- ACTION ITEM -
Down to the final line, print the records below exactly and without pictures.

§ §

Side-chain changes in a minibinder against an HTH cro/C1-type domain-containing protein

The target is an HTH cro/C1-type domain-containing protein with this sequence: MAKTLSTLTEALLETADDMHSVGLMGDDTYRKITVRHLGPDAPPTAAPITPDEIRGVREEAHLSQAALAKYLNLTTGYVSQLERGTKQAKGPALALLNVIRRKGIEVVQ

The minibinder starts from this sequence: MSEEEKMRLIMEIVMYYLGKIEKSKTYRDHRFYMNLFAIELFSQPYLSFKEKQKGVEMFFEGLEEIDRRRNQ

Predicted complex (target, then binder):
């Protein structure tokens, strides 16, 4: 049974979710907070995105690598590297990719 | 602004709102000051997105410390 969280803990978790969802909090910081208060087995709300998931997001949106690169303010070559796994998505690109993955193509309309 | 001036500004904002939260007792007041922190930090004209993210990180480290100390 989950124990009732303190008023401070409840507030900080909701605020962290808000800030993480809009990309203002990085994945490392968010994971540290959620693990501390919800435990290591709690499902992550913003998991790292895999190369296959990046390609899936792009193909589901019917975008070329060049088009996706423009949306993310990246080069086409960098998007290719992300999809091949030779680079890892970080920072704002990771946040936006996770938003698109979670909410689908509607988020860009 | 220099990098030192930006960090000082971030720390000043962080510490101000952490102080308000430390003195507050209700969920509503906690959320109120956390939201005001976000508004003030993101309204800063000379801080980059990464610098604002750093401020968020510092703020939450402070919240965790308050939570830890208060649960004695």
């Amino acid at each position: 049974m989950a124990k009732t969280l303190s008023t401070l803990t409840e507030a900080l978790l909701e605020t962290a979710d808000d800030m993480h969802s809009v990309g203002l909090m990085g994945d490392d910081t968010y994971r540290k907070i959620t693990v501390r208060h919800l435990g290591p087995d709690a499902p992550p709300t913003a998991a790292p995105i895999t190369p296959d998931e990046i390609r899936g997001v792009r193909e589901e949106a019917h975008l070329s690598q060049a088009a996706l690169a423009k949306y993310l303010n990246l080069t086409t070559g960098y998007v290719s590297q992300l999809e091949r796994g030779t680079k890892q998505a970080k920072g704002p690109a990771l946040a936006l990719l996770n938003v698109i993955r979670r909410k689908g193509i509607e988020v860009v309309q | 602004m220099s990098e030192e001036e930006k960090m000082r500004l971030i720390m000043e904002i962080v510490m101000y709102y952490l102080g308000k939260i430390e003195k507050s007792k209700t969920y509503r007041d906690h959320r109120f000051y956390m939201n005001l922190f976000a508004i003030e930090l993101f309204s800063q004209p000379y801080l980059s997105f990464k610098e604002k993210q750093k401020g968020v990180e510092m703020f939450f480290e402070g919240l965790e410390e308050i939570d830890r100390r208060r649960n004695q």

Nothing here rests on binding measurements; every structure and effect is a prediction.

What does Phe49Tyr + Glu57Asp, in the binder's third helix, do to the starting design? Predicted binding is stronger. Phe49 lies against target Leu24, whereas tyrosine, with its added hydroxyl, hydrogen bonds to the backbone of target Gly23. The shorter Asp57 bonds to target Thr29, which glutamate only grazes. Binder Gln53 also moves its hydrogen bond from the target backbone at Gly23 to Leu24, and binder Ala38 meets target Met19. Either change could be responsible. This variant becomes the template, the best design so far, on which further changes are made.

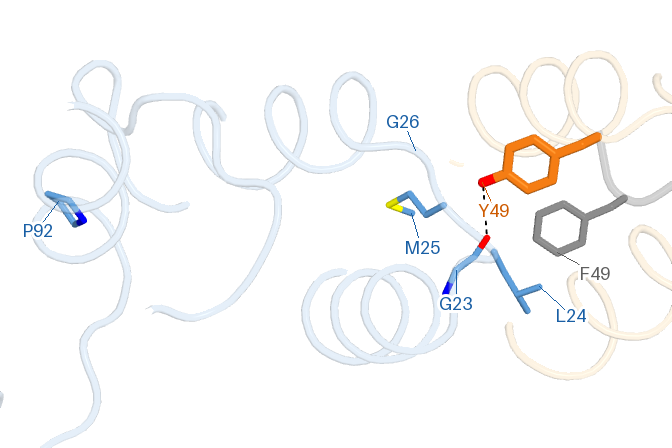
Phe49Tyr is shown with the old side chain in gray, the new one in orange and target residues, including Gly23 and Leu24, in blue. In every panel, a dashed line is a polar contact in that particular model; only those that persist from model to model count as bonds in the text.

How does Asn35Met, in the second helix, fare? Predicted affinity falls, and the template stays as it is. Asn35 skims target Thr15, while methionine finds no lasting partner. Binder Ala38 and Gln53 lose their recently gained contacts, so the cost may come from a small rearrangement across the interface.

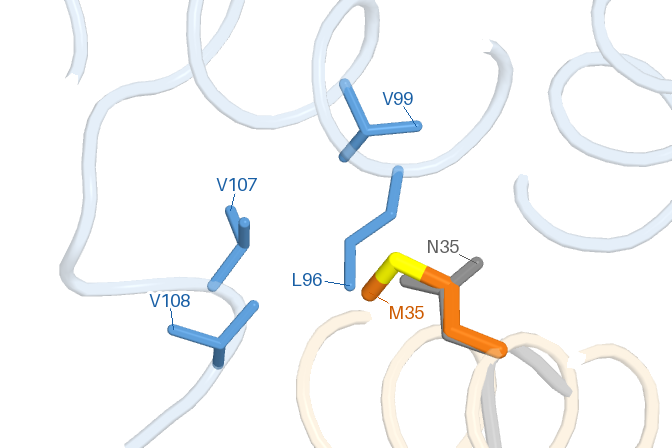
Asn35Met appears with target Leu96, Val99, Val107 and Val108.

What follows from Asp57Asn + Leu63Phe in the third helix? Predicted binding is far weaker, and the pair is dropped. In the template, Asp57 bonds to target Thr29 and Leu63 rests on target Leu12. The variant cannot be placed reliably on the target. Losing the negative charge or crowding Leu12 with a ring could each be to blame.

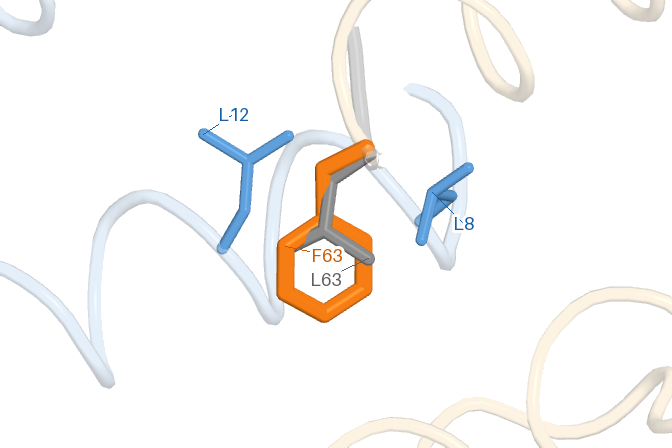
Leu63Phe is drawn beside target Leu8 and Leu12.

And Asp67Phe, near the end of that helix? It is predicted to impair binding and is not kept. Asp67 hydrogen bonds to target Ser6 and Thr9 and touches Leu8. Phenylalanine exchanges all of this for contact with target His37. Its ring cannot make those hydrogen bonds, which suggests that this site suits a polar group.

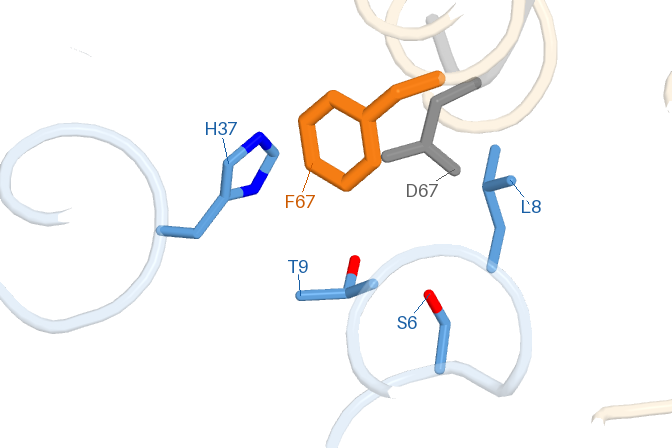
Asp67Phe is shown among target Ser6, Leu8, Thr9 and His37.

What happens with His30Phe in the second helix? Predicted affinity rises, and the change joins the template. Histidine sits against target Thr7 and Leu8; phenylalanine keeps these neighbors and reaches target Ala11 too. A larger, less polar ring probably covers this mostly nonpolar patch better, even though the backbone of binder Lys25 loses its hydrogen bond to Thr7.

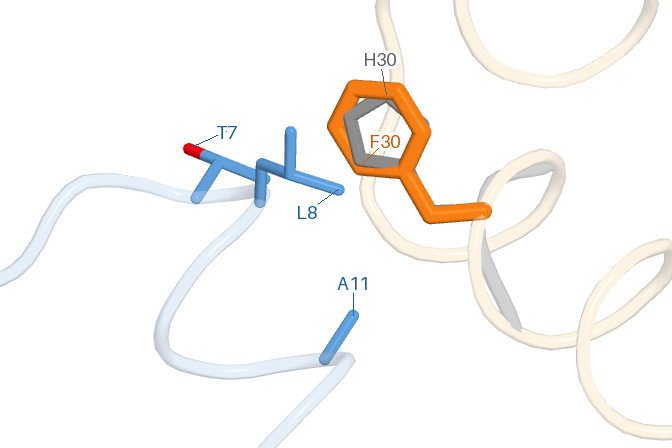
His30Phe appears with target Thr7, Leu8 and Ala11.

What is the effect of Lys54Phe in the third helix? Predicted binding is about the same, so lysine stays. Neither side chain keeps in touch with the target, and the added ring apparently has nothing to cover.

§ §

- RESULT BELOW -
Side-chain changes in a minibinder against an HTH cro/C1-type domain-containing protein

The target is an HTH cro/C1-type domain-containing protein with this sequence: MAKTLSTLTEALLETADDMHSVGLMGDDTYRKITVRHLGPDAPPTAAPITPDEIRGVREEAHLSQAALAKYLNLTTGYVSQLERGTKQAKGPALALLNVIRRKGIEVVQ

The minibinder starts from this sequence: MSEEEKMRLIMEIVMYYLGKIEKSKTYRDHRFYMNLFAIELFSQPYLSFKEKQKGVEMFFEGLEEIDRRRNQ

Predicted complex (target, then binder):
């Protein structure tokens, strides 16, 4: 049974979710907070995105690598590297990719 | 602004709102000051997105410390 969280803990978790969802909090910081208060087995709300998931997001949106690169303010070559796994998505690109993955193509309309 | 001036500004904002939260007792007041922190930090004209993210990180480290100390 989950124990009732303190008023401070409840507030900080909701605020962290808000800030993480809009990309203002990085994945490392968010994971540290959620693990501390919800435990290591709690499902992550913003998991790292895999190369296959990046390609899936792009193909589901019917975008070329060049088009996706423009949306993310990246080069086409960098998007290719992300999809091949030779680079890892970080920072704002990771946040936006996770938003698109979670909410689908509607988020860009 | 220099990098030192930006960090000082971030720390000043962080510490101000952490102080308000430390003195507050209700969920509503906690959320109120956390939201005001976000508004003030993101309204800063000379801080980059990464610098604002750093401020968020510092703020939450402070919240965790308050939570830890208060649960004695």
């Amino acid at each position: 049974m989950a124990k009732t969280l303190s008023t401070l803990t409840e507030a900080l978790l909701e605020t962290a979710d808000d800030m993480h969802s809009v990309g203002l909090m990085g994945d490392d910081t968010y994971r540290k907070i959620t693990v501390r208060h919800l435990g290591p087995d709690a499902p992550p709300t913003a998991a790292p995105i895999t190369p296959d998931e990046i390609r899936g997001v792009r193909e589901e949106a019917h975008l070329s690598q060049a088009a996706l690169a423009k949306y993310l303010n990246l080069t086409t070559g960098y998007v290719s590297q992300l999809e091949r796994g030779t680079k890892q998505a970080k920072g704002p690109a990771l946040a936006l990719l996770n938003v698109i993955r979670r909410k689908g193509i509607e988020v860009v309309q | 602004m220099s990098e030192e001036e930006k960090m000082r500004l971030i720390m000043e904002i962080v510490m101000y709102y952490l102080g308000k939260i430390e003195k507050s007792k209700t969920y509503r007041d906690h959320r109120f000051y956390m939201n005001l922190f976000a508004i003030e930090l993101f309204s800063q004209p000379y801080l980059s997105f990464k610098e604002k993210q750093k401020g968020v990180e510092m703020f939450f480290e402070g919240l965790e410390e308050i939570d830890r100390r208060r649960n004695q």

Nothing here rests on binding measurements; every structure and effect is a prediction.

What does Phe49Tyr + Glu57Asp, in the binder's third helix, do to the starting design? Predicted binding is stronger. Phe49 lies against target Leu24, whereas tyrosine, with its added hydroxyl, hydrogen bonds to the backbone of target Gly23. The shorter Asp57 bonds to target Thr29, which glutamate only grazes. Binder Gln53 also moves its hydrogen bond from the target backbone at Gly23 to Leu24, and binder Ala38 meets target Met19. Either change could be responsible. This variant becomes the template, the best design so far, on which further changes are made.

Phe49Tyr is shown with the old side chain in gray, the new one in orange and target residues, including Gly23 and Leu24, in blue. In every panel, a dashed line is a polar contact in that particular model; only those that persist from model to model count as bonds in the text.

How does Asn35Met, in the second helix, fare? Predicted affinity falls, and the template stays as it is. Asn35 skims target Thr15, while methionine finds no lasting partner. Binder Ala38 and Gln53 lose their recently gained contacts, so the cost may come from a small rearrangement across the interface.

Asn35Met appears with target Leu96, Val99, Val107 and Val108.

What follows from Asp57Asn + Leu63Phe in the third helix? Predicted binding is far weaker, and the pair is dropped. In the template, Asp57 bonds to target Thr29 and Leu63 rests on target Leu12. The variant cannot be placed reliably on the target. Losing the negative charge or crowding Leu12 with a ring could each be to blame.

Leu63Phe is drawn beside target Leu8 and Leu12.

And Asp67Phe, near the end of that helix? It is predicted to impair binding and is not kept. Asp67 hydrogen bonds to target Ser6 and Thr9 and touches Leu8. Phenylalanine exchanges all of this for contact with target His37. Its ring cannot make those hydrogen bonds, which suggests that this site suits a polar group.

Asp67Phe is shown among target Ser6, Leu8, Thr9 and His37.

What happens with His30Phe in the second helix? Predicted affinity rises, and the change joins the template. Histidine sits against target Thr7 and Leu8; phenylalanine keeps these neighbors and reaches target Ala11 too. A larger, less polar ring probably covers this mostly nonpolar patch better, even though the backbone of binder Lys25 loses its hydrogen bond to Thr7.

His30Phe appears with target Thr7, Leu8 and Ala11.

What is the effect of Lys54Phe in the third helix? Predicted binding is about the same, so lysine stays. Neither side chain keeps in touch with the target, and the added ring apparently has nothing to cover.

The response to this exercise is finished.